Central Texas College offers vocational technical courses and degrees such as Early Childhood Development and Criminal Justice as well as Microsoft Office certifications. The University of Maryland offers general education courses students need in order to complete a Community College of the Air Force degree. Through this university, Airmen can attain an associate, bachelor and master degree. Embry-Riddle Aeronautical University allows individuals such as pilots and maintenance Airmen an opportunity to earn a degree in the professional aeronautical areas. The University of Oklahoma offers master programs in Human and International Relations. The University of Phoenix offers master degrees such as Business Administration. 

"These schools offer classroom as well as distant learning courses, which is so important when many Airmen deploy they are still able to pursue their education without having to stop for a period of time," Ms. Baun said. 

However, Airmen on base are not limited to just these schools. In 2008, more 1,454 students here attended 46 different schools. Airmen have their choice of school, the only condition is that the college or university be accredited. 

As long as a student stays within their tuition assistance cap of $250 per semester credit or $4,500 per fiscal year, the only expense for a student will be their time and effort, Ms. Baun said. In 2008, Lakenheath used $2.1 million in tuition assistance. 

"I cannot stress enough the importance of a degree, especially Airmen who can earn their Community College of the Air Force degree," said Daisy Jones, education counselor. 

With the number of credits Airmen receive from basic training, plus their technical school and obtaining their five level, Ms. Baun said some Airmen, without even knowing it, are just a few credits from earning their CCAF degree. 

"This is why we do our best to brief people, whether it is at First Term Airmen Center, Airman Leadership School or just stopping by a squadron, about the importance of getting a CCAF degree," Ms. Baun said. 

For those who are great at exams and who only need a few more credits to complete a CCAF degree, Ms. Baun said the education center is an official DANTES and CLEP Test Center. 

"If you want to finish up some classes, you just study for the exam instead of taking a full semester on that subject," Ms. Baun said. "The Air Force has a website where study guides can be downloaded. The Library on base has also just purchased $8,000 worth of study material for DANTES and CLEP preparation. The best part is that these exams are completely free to service members." 

Not only is the education center on base to offer assistance to Airmen, but to their families as well. Sponsored by the Air Force Aid Society to overseas spouses, The Spouse Tuition Assistant Program offers a spouse of an active-duty Airmen up to $300 per term or 50 percent of tuition for five terms totaling up to $1500 in tuition assistance. 

The education center is also the point of contact for any questions relating to the Montgomery GI Bill, the Post 9/11 Montgomery GI Bill and veterans education benefits. 

"Now a days, having a degree and not having a degree can be the deciding factor if an Airman is going to get the job or not," Ms. Baun said. "When you apply for a job in the civilian sector, an interviewer will look to see if you, as a Airmen, took the educational opportunities given to you." 

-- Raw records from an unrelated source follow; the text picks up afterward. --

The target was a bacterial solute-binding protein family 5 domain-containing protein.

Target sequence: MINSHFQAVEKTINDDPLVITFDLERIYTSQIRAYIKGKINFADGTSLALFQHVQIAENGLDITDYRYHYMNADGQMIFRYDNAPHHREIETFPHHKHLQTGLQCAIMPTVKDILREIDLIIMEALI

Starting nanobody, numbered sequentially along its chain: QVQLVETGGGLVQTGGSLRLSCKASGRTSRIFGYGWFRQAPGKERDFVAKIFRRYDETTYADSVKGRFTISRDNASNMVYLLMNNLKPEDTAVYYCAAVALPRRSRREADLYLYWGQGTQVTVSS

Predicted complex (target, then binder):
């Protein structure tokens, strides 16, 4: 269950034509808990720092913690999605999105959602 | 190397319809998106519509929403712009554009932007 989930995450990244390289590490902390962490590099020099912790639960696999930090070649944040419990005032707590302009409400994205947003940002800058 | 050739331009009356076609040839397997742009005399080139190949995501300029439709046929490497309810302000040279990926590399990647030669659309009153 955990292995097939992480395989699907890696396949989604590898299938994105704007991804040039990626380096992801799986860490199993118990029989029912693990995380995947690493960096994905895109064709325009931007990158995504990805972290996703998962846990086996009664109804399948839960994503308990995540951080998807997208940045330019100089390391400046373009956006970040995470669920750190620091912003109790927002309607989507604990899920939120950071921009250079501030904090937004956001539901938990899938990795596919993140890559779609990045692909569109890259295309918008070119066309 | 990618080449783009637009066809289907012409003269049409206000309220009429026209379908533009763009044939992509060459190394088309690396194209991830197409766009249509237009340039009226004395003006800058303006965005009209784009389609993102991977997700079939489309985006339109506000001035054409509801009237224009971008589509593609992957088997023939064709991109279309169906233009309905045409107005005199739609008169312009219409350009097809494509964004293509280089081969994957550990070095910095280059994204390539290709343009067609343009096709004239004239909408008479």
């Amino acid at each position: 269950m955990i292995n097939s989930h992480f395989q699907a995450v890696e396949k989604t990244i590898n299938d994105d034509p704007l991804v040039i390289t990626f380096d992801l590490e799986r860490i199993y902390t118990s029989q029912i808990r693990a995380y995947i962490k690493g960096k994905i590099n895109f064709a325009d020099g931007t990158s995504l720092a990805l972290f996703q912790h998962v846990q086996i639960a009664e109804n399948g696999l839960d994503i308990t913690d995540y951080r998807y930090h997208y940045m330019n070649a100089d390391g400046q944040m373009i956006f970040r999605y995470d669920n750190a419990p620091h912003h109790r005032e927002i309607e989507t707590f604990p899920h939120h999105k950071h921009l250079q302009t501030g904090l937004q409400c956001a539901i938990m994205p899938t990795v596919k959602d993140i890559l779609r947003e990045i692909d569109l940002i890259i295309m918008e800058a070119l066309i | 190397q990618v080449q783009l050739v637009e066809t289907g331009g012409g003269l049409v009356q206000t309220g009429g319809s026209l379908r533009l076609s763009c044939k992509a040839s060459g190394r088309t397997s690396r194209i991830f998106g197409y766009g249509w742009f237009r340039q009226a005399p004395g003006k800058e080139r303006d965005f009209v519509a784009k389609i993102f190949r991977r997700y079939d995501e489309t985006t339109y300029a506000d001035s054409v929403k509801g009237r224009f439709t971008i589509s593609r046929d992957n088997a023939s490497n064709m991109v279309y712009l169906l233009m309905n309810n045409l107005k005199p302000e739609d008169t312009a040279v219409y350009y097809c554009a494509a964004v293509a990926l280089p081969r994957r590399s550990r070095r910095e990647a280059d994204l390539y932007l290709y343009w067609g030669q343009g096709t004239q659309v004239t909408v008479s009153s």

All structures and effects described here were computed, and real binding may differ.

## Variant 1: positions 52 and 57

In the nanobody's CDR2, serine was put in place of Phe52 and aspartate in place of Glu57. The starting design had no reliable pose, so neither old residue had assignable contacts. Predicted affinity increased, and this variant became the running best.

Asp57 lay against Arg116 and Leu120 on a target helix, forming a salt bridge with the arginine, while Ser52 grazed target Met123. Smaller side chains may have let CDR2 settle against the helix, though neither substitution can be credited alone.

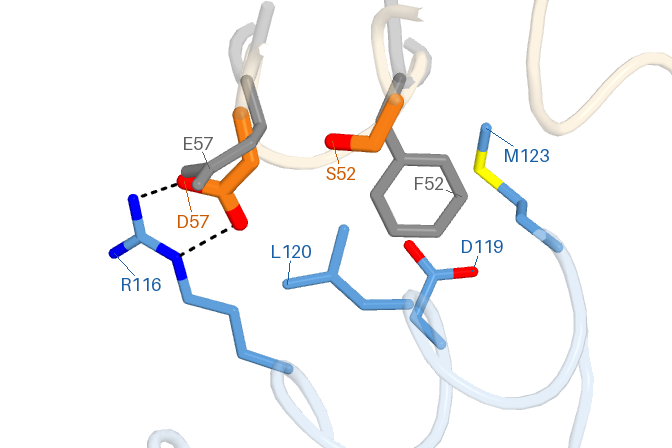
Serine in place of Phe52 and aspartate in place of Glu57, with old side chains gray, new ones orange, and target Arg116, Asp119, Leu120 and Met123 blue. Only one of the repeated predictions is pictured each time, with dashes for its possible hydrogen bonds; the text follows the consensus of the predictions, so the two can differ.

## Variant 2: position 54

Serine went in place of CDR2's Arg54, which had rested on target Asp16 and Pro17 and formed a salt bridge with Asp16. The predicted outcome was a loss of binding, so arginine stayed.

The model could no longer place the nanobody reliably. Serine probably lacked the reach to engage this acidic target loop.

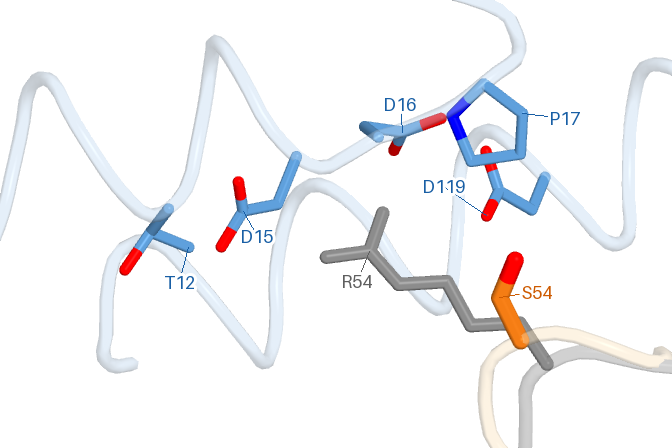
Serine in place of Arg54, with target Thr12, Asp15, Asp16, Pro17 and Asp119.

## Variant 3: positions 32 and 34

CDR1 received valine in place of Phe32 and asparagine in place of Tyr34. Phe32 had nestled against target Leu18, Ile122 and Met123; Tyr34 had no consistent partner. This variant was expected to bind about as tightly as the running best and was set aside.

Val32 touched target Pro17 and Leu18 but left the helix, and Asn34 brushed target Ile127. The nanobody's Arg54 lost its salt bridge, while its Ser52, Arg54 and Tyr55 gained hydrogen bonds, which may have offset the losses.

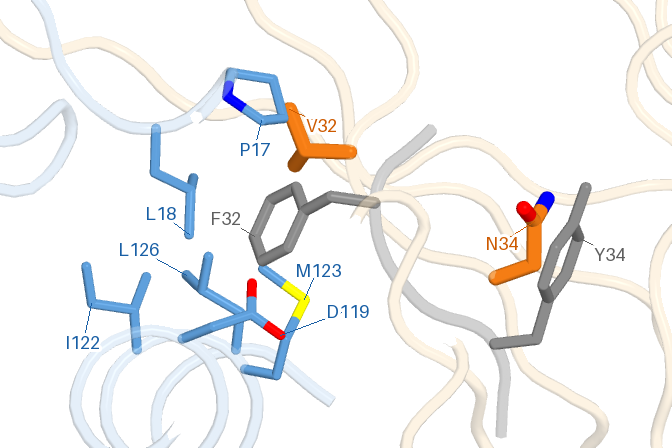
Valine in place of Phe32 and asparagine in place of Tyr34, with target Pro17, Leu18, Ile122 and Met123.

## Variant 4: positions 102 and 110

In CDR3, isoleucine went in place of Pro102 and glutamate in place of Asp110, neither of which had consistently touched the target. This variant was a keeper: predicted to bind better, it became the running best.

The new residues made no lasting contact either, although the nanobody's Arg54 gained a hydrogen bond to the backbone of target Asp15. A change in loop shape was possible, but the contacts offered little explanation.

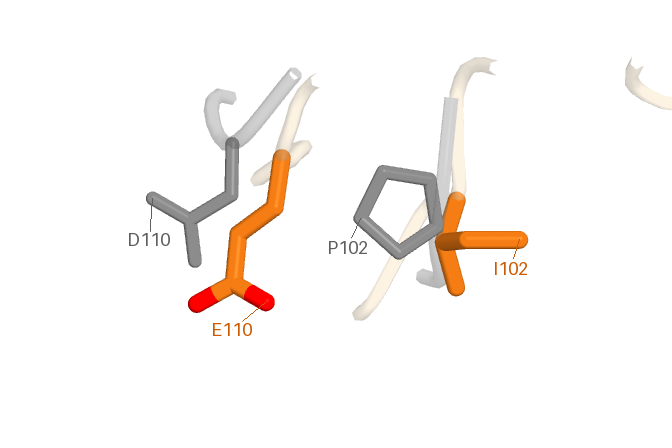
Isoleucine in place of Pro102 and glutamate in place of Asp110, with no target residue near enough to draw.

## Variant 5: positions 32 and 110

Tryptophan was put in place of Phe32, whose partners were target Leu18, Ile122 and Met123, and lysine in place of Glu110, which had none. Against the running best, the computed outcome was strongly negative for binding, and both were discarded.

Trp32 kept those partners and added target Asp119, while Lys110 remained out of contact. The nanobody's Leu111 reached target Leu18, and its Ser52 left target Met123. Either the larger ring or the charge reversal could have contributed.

Airmen are more than welcome to walk-in and ask questions and take literature and brochures from the center, or they can make an appointment with a counselor and a CCAF advisor. Just about every day of the week appointments are available. 

"Earning a CCAF is the stepping stone towards earning a bachelors," Ms. Baun said. "I wouldn't be in this job if I didn't think education was important. I think this is one of the most important decisions you can make. Come to our education center, start with your CCAF degree and build on that."